En un panel explicativo, al comienzo del recorrido, se señalaba que la casa de Sorolla fue un proyecto de vida levantado por toda una familia y representaba muchas cosas al mismo tiempo: «refugio de la intimidad familiar, lugar de sociabilidad pública, taller de trabajo, galería expositiva, gabinete de coleccionista, edén en la ciudad… el universo del artista, su cosmos personal», indicaba el cartel.

A continuación, se invitaba a dar un paseo por la casa, por su estancias y espacios, por sus obras y sus objetos, con el objeto de penetrar en aquel pequeño cosmos y conocer mejor al pintor. «Son múltiples los pequeños detalles de la casa, son multitud los objetos, los cuadros, las esculturas, los recuerdos, los acontecimientos… la casa tiene alma», rezaba otro panel explicativo.

Al final del recorrido se concluía que, al contrario que en un museo al uso, donde la sala de exposición se compone de un espacio frontal neutro, en el que se cuelgan obras de arte para ser contempladas, en una casa-museo «la sala de exposición se convierte en un espacio habitado, un espacio cargado de significación que envuelve al visitante».

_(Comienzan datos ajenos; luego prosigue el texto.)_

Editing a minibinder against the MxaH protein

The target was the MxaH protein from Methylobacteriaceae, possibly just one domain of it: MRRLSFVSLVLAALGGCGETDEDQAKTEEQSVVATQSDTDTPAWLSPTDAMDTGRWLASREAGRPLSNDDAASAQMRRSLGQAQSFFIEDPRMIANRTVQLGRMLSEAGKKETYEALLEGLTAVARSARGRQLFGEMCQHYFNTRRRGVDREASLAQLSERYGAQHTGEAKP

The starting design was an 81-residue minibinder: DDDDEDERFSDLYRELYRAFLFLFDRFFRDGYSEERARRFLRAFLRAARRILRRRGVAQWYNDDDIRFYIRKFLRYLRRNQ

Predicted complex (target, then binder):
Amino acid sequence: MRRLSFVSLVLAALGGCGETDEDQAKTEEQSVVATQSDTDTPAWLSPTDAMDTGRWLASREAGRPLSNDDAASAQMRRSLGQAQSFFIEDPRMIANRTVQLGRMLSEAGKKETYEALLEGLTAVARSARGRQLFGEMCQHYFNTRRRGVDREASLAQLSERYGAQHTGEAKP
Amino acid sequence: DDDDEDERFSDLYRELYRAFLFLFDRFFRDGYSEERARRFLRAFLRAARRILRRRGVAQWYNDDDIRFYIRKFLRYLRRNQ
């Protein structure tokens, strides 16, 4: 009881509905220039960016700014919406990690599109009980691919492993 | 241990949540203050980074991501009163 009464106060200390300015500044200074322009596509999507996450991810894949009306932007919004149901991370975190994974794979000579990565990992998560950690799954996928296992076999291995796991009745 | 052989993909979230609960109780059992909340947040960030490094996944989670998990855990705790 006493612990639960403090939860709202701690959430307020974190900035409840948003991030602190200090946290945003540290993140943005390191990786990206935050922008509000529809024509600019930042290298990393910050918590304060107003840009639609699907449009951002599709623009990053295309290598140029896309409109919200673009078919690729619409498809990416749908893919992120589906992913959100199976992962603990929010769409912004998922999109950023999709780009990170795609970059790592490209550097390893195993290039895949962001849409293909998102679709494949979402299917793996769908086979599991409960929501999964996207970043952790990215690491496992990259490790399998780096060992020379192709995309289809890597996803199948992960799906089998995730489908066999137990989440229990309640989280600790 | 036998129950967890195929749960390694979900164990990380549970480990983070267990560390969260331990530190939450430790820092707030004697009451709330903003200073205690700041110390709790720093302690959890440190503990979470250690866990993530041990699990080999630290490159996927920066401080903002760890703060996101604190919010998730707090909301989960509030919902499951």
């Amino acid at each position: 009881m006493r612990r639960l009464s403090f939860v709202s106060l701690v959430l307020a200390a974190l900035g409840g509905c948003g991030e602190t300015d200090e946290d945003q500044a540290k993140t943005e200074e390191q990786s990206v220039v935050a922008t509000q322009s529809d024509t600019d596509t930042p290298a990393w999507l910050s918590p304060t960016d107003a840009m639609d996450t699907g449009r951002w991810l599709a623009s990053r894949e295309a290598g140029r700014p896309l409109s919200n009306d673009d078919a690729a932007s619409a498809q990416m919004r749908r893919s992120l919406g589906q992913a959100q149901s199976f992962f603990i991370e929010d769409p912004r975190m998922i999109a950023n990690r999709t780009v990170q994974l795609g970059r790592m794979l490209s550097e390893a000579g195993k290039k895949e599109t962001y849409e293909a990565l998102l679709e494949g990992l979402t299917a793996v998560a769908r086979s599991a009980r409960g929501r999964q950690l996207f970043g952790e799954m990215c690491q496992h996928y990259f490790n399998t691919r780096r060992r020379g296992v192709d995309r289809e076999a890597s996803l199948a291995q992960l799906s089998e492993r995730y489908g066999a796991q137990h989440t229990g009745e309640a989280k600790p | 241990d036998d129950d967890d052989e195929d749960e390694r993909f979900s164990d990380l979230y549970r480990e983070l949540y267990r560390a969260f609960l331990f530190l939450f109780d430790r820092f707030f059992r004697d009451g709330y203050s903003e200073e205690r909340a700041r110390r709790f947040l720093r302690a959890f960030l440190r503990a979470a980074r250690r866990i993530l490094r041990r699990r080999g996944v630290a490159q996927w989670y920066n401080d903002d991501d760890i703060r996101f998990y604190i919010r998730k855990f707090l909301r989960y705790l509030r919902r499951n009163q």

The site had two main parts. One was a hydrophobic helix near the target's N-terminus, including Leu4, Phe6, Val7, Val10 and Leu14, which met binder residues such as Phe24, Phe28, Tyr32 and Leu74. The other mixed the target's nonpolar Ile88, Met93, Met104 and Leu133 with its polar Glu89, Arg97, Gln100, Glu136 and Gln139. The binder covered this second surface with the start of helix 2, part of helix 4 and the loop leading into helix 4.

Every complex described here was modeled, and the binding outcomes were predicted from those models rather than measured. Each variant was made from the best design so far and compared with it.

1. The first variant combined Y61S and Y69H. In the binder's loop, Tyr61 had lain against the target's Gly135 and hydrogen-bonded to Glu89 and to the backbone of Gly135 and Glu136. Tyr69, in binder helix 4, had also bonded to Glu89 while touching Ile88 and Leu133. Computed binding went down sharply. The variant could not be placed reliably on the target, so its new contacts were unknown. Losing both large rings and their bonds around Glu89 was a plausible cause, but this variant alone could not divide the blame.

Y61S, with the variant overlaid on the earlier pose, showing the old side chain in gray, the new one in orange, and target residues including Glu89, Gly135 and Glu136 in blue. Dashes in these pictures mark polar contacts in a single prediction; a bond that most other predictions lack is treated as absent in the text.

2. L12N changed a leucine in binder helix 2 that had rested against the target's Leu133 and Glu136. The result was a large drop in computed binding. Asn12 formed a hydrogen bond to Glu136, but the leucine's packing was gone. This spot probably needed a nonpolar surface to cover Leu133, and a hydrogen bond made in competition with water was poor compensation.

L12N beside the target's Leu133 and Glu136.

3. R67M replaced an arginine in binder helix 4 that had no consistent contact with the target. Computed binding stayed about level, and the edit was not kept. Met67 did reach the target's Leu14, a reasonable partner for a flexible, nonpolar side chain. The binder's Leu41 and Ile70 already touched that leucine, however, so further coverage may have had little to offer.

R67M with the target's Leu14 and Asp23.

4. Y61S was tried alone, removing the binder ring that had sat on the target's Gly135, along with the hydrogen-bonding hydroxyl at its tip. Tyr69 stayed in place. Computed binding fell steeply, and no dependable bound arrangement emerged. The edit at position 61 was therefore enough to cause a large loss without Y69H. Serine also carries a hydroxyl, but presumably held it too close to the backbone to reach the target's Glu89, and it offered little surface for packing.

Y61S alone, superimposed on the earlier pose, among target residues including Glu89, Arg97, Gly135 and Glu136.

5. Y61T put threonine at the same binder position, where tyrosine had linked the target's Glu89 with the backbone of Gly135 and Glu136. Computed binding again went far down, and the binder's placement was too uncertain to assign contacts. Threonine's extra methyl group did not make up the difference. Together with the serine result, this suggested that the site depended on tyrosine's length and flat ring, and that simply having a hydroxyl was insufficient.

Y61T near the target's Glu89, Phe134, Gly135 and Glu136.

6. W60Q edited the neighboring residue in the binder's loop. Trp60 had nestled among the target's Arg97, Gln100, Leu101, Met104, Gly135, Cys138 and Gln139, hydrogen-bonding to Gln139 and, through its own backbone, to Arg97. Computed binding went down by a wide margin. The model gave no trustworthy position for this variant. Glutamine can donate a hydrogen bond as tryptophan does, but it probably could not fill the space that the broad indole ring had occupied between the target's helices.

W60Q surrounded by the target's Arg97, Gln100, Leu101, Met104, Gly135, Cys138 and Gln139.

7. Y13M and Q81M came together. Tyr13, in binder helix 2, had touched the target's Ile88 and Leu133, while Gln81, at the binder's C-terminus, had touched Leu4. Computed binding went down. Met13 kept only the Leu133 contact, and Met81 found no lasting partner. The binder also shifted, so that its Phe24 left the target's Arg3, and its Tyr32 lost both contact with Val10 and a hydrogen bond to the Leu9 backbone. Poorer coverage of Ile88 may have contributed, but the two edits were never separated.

La idea de «un espacio habitado cargado de significación» me acompañó durante varios días. Y me llevó a preguntarme sobre el modo como habitamos el mundo y la forma como nos relacionamos entre las personas y con el resto de los seres creados. También me llevó a preguntarme por la forma como imaginamos la Iglesia, la casa de los cristianos.

Para unos, la Iglesia se ha convertido en una especie de museo, en un lugar que remite al pasado, un espacio donde el arte y la historia se encuentran, pero donde ya no hay vida porque ha dejado de ser significativo y de estar habitado. Para otros, se ha convertido más bien en un hotel o en un lugar de paso, un edificio en el que se ofrecen servicios pastorales –bautizos, comuniones, bodas y funerales– que se solicitan en momentos puntuales de la vida, pero que ha dejado también de estar habitado. En ambos casos la Iglesia ya no es un «espacio habitado cargado de significación», y ha pasado a convertirse en una mera estación de servicio, un lugar de paso.

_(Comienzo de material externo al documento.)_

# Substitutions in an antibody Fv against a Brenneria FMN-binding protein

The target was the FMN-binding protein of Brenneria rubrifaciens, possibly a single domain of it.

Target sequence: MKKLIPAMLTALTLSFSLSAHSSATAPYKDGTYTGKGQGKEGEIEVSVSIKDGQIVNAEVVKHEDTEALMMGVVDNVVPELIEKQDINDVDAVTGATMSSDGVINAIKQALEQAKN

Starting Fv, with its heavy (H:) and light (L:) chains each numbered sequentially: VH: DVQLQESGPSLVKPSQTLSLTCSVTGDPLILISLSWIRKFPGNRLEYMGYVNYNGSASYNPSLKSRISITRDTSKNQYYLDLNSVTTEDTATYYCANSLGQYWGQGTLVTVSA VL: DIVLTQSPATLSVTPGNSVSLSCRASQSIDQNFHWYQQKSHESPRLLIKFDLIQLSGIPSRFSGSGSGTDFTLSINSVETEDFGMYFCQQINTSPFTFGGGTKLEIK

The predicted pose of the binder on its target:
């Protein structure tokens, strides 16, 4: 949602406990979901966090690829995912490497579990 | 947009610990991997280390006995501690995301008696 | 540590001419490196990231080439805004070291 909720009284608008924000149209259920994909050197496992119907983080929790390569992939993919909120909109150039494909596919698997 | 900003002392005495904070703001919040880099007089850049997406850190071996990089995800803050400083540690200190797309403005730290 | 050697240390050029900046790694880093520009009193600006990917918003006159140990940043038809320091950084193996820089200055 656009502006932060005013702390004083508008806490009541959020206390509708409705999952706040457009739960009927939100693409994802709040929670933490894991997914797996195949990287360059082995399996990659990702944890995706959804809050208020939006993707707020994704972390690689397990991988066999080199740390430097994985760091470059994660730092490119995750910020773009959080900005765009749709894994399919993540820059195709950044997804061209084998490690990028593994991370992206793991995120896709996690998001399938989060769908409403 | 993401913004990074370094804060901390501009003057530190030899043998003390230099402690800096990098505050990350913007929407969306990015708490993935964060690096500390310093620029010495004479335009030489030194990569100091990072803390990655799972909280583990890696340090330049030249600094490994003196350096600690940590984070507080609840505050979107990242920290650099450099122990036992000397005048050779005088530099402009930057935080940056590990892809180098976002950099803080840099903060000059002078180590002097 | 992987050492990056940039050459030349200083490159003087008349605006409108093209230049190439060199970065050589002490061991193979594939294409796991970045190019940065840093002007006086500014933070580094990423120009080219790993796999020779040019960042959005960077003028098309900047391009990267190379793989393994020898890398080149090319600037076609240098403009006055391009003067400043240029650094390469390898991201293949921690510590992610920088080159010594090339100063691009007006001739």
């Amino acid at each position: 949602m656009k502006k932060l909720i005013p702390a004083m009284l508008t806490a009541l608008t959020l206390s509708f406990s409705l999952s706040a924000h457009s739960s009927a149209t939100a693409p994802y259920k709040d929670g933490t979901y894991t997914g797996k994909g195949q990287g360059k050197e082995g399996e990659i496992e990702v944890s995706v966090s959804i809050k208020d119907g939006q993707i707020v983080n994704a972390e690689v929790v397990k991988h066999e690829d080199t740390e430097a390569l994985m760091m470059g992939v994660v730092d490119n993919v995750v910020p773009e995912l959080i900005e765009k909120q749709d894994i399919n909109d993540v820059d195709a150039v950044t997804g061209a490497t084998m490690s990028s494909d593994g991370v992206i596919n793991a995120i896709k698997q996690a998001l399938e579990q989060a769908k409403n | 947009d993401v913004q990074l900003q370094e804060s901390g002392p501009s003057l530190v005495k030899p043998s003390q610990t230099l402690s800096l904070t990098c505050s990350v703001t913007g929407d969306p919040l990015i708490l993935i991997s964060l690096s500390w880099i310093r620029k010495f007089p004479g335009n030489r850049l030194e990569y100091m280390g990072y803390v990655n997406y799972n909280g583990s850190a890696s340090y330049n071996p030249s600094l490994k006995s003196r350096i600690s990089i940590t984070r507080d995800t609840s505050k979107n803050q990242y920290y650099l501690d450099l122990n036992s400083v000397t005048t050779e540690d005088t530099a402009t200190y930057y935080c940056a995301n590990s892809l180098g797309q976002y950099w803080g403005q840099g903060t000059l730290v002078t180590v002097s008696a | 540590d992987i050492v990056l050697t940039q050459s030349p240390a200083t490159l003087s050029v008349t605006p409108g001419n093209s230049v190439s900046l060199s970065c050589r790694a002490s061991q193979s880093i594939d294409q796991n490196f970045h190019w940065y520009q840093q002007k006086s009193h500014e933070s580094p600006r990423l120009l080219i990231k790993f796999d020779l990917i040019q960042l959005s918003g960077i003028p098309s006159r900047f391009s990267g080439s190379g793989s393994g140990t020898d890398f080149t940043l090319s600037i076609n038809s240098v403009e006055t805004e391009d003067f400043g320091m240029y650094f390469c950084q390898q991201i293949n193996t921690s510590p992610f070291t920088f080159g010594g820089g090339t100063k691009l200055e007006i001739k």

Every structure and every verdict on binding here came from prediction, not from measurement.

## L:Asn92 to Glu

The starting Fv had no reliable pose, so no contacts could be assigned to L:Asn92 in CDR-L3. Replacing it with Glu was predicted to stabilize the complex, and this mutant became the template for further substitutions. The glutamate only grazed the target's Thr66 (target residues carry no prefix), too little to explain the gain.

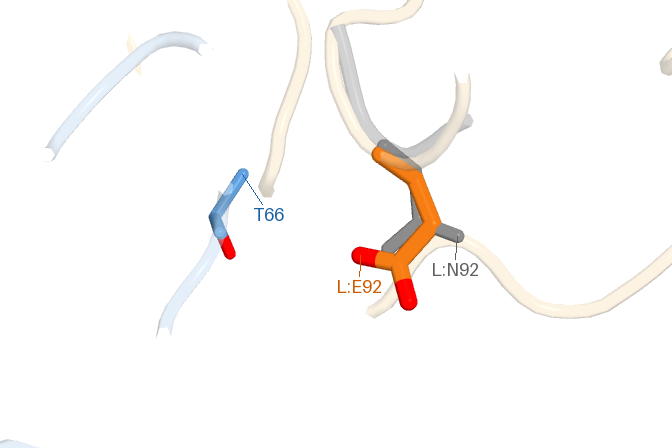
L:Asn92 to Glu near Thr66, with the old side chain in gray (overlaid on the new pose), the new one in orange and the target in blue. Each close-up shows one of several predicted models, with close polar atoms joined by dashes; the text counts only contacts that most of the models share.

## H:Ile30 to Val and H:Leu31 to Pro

La Iglesia, sin embargo, está llamada a ser mucho más que un museo, un hotel o una estación de servicio; está llamada a ser casa habitada, hogar cargado de historia y de significación. Por eso tiene algo en común con las casas-museos. En ambos casos el espacio y los objetos irradian memoria y recuerdos; en todos ellos laten con fuerza las historias del pasado. Pero, aunque la historia irradie una poderosa influencia en la vida de la Iglesia, en muchas comunidades cristianas hay presente y el futuro permanece abierto. En esos casos, la Iglesia es refugio de la intimidad personal y familiar en momentos de desolación, lugar de encuentro y sociabilidad comunitaria, espacio de creatividad artística, edén en medio del ajetreo de la vida, pequeño cosmos en el que cada uno tiene reservada una morada.

Los cristianos estamos llamados a hacer de la Iglesia nuestra casa, y de nuestra casa una Iglesia (la ecclesia domus que decían los latinos). No caigamos en la tentación de convertir la Iglesia en un museo o en un hotel. Transformémosla en un hogar habitable para todos. Esa es la vocación a la que estamos llamados.